Several streets were closed to build the shopping mall. Eventually the mall declined and has been closed for several years. In its current form the mall barely registers in our three dimensional model, pulling a modest $287,000/acre.
Super creepy images, right?? For some reason you can still walk through the mall, despite it being a corpse.
More importantly, we asked ourselves what might this property be worth had the mall never been built?
Using some historic records and comparably valued current property we estimate it might have been worth:
$21 million/per acre
That is a hell of a difference. Redlands would have 3 times more tax base if it had not gone and malled (mauled!) itself.
According to a study cited in the NY Times article I mentioned above, 20-25% of all enclosed malls in the US will close within 5 years. The average mall size is around 250,000-300,000 square feet, plus untold amounts of parking surrounding the buildings. These ‘cathedrals of consumption’ are quickly on their way towards languishing ruins.

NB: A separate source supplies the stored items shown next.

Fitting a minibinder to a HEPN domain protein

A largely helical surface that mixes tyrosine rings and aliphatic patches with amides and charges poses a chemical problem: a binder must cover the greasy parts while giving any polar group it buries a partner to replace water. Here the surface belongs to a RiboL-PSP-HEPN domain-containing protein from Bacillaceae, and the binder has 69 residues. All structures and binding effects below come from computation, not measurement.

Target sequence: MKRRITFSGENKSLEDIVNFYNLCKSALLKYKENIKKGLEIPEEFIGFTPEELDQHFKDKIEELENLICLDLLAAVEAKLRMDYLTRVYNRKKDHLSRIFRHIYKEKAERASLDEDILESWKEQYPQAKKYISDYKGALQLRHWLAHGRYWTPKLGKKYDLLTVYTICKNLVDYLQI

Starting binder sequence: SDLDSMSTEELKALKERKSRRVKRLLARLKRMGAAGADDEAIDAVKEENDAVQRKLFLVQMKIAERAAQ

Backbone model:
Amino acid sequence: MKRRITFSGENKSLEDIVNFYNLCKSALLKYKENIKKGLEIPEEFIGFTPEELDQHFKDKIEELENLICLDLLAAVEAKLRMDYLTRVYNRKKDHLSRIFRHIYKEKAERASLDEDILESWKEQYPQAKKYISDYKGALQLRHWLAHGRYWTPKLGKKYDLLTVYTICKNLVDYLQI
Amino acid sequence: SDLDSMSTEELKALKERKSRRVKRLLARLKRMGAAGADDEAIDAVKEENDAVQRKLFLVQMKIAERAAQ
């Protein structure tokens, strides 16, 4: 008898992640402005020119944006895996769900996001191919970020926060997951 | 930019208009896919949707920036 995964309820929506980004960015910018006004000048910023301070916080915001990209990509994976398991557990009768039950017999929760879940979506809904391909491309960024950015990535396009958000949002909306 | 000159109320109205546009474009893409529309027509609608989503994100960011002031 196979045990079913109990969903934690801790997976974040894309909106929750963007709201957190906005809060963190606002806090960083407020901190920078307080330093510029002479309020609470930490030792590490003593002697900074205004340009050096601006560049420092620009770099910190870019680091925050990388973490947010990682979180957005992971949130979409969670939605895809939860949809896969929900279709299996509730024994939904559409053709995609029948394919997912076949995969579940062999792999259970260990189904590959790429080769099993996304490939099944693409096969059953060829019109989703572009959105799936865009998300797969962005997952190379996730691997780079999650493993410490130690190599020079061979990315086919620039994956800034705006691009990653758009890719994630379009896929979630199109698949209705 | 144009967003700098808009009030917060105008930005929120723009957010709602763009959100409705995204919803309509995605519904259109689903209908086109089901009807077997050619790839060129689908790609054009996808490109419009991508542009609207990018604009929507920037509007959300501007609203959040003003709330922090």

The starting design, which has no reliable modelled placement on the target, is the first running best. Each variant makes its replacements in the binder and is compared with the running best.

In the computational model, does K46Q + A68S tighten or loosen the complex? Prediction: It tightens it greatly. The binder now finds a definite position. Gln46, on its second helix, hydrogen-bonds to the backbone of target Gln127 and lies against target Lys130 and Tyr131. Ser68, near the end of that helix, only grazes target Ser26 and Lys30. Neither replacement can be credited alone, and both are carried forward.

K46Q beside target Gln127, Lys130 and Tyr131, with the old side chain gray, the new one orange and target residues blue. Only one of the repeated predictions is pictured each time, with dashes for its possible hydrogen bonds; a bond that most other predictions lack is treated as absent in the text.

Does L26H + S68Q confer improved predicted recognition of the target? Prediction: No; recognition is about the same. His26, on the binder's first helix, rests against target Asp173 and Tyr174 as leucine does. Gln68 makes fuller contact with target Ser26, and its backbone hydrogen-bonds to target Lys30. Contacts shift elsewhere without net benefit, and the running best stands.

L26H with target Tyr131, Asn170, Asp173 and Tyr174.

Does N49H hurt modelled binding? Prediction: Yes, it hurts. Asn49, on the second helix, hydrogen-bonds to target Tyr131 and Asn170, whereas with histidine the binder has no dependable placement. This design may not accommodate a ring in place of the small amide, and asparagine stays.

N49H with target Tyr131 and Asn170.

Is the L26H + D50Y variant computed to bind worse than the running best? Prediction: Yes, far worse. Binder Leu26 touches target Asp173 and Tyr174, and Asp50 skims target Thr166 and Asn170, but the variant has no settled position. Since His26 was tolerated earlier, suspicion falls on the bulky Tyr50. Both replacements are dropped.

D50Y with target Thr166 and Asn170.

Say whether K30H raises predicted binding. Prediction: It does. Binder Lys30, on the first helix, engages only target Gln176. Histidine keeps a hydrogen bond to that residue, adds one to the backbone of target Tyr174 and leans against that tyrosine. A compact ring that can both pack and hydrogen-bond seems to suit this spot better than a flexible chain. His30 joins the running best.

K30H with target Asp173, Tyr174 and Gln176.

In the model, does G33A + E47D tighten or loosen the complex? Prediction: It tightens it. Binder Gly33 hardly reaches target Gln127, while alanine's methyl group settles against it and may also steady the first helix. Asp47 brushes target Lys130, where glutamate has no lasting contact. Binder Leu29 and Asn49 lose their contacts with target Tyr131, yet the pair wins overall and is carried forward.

What will these dead malls become? An example of this is Eastland Mall in Charlotte, on which the City is working towards a community-based redevelopment plan with our partners, Duany-Plater Zyberk. Hopefully, the hundreds of other enclosed malls on the chopping block in the next 5 years can be transformed to create community wealth and benefit, rather than becoming decayed Death Stars further eroding commercial areas and neighborhoods.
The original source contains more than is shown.